Registrato tra Leeds, Londra e terminato in NYC, il Wild Sight Album impone bellezza acustica e riverbero di suoni e luci: caldamente consigliato.

Swimming Bell, al secolo Katie Schottland, lavora con amore la propria pasta musicale rimpastandola doviziosamente e arricchendola di spezie, sale, o di dolci canditi, prima di infornare il tutto, affinché si possa avere alla mano il finale assortito WILD SIGHT, disco probo di sfaccettature e temi sonori!

Come ci si rende subito conto, Swimming Bell (vale a dire i minuscoli corpuscoli animati dei mari, associabili al plancton, il cui movimento è dettato da ritmiche contrazioni) ha come base primaria il lievito della voce di Miss Schottland, dotata di un suono provvisto di calde tonalità, allunghi melodici che paiono folate di vento al seguito del passaggio della metro in galleria, sì interessate al massimo da aria evocativa, malinconica, nonché dotate di ampio respiro; tuttavia, il freddo non appartiene a tali luoghi e sventola alta la bandiera del country, del folk e della canzone d’autore, costantemente in moto lento – e si sa che chi va piano va sano e va lontano.

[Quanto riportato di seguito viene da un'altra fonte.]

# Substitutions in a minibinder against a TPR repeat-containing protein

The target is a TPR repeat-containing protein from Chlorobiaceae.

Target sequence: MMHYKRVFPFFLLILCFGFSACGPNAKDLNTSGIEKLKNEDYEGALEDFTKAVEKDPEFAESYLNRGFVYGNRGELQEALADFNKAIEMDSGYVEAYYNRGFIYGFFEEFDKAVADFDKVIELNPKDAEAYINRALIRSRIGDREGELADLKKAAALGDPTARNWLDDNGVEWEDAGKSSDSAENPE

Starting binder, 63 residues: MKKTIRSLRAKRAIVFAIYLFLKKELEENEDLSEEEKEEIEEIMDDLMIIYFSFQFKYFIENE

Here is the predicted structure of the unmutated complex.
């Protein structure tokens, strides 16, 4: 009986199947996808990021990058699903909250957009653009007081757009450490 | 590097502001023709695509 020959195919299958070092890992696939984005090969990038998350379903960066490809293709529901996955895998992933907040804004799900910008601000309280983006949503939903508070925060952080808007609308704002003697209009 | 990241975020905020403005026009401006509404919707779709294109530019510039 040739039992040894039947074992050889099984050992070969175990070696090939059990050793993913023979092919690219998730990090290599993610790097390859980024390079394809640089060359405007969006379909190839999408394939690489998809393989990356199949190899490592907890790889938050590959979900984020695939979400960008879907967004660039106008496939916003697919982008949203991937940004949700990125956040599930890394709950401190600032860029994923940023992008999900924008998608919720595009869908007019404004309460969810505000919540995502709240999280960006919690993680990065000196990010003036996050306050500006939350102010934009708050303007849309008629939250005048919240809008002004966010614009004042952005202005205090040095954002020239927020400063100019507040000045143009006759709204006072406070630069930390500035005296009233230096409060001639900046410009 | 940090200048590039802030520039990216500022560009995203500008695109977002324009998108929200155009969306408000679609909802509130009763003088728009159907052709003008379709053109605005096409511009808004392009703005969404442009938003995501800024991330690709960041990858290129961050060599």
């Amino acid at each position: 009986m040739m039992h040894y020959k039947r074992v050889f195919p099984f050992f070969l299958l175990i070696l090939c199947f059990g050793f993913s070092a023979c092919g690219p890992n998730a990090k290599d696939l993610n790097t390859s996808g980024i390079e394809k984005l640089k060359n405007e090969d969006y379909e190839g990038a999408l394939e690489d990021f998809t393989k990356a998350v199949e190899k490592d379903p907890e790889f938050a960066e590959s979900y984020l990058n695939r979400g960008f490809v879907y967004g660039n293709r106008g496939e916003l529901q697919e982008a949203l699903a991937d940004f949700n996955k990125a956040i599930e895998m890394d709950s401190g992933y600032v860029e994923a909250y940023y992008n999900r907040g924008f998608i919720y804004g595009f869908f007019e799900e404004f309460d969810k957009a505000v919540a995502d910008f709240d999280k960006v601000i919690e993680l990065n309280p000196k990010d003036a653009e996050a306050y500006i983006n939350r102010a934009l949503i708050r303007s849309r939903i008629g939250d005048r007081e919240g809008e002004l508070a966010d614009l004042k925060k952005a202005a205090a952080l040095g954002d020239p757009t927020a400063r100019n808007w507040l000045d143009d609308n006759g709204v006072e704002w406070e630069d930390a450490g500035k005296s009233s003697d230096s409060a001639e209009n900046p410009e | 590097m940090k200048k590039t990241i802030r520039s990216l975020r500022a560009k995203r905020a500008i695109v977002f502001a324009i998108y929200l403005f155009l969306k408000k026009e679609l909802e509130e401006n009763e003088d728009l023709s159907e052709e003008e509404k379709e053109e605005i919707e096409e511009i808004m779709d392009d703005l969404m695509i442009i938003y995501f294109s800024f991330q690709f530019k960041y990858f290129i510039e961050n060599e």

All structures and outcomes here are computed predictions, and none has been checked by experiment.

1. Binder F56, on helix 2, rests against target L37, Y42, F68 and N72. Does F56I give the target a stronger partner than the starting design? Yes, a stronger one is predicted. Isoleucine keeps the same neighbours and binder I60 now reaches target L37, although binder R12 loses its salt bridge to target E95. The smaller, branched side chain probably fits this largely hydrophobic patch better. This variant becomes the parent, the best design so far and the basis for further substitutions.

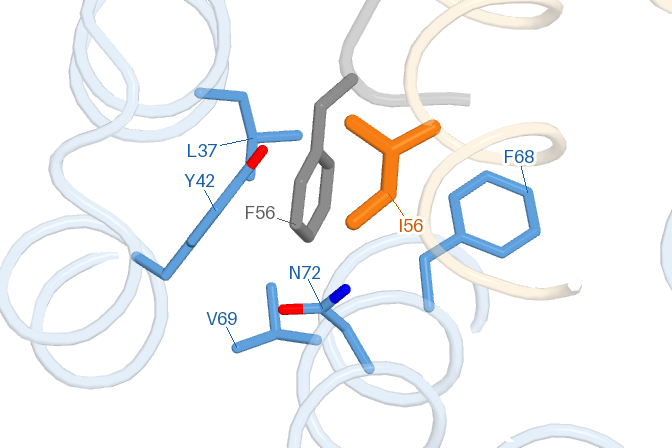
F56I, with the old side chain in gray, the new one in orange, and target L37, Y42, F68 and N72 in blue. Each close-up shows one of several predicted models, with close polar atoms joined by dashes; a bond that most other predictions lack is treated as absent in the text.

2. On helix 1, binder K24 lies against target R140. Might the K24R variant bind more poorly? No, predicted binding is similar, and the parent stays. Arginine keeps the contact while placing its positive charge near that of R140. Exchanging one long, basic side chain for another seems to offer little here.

E’ amore a prima vista, per me, dopo aver ascoltato la song resa pubblica per la promozione dell’album: il singolo firmato da Tomo Nakayama, che dovrebbe trainare l’artista SWIMMING BELL nel variegato mondo del pop, sortisce piuttosto l’effetto contrario, direi che è la nostra artista ad inoltrare il Nakayama verso il pubblico che non lo conosce.
Katie Schottland denuda una corposità morbida componendo WILD SIGHT, annoverando l’album tra le prime grandi piacevoli sorprese del nuovo anno. Un bel discone che lega all’ascolto battendo su alcune costanti e veleggiando sugli echi delle canzoni di Neil Young, pur mantenendo l’originalità del proprio stile che si fa inconfondibile. Siamo al volgere della primavera e tale lavoro allontana le asprezze dell’inverno, scaldando e propiziando il calore della dizione cantautorale, il lessico sonoro che imprime la sua orma presso i nostri cuori.
Dieci brani in scaletta e ognuno esprime la propria indipendenza e caratura permettendoci di entrare nel privato poetico delle liriche, scritte dal pugno di Katie, la quale coglie, decantando la vena bucolica-intimista in “Good Time, Man”, tutta la fragranza della natura commista all’intimo dialogo con l’altro, dando voce ad un canto che ha molto del country, innalzandosi quasi a spiritual, sotto il benefico influsso curativo del giallo solidago (goldenrod).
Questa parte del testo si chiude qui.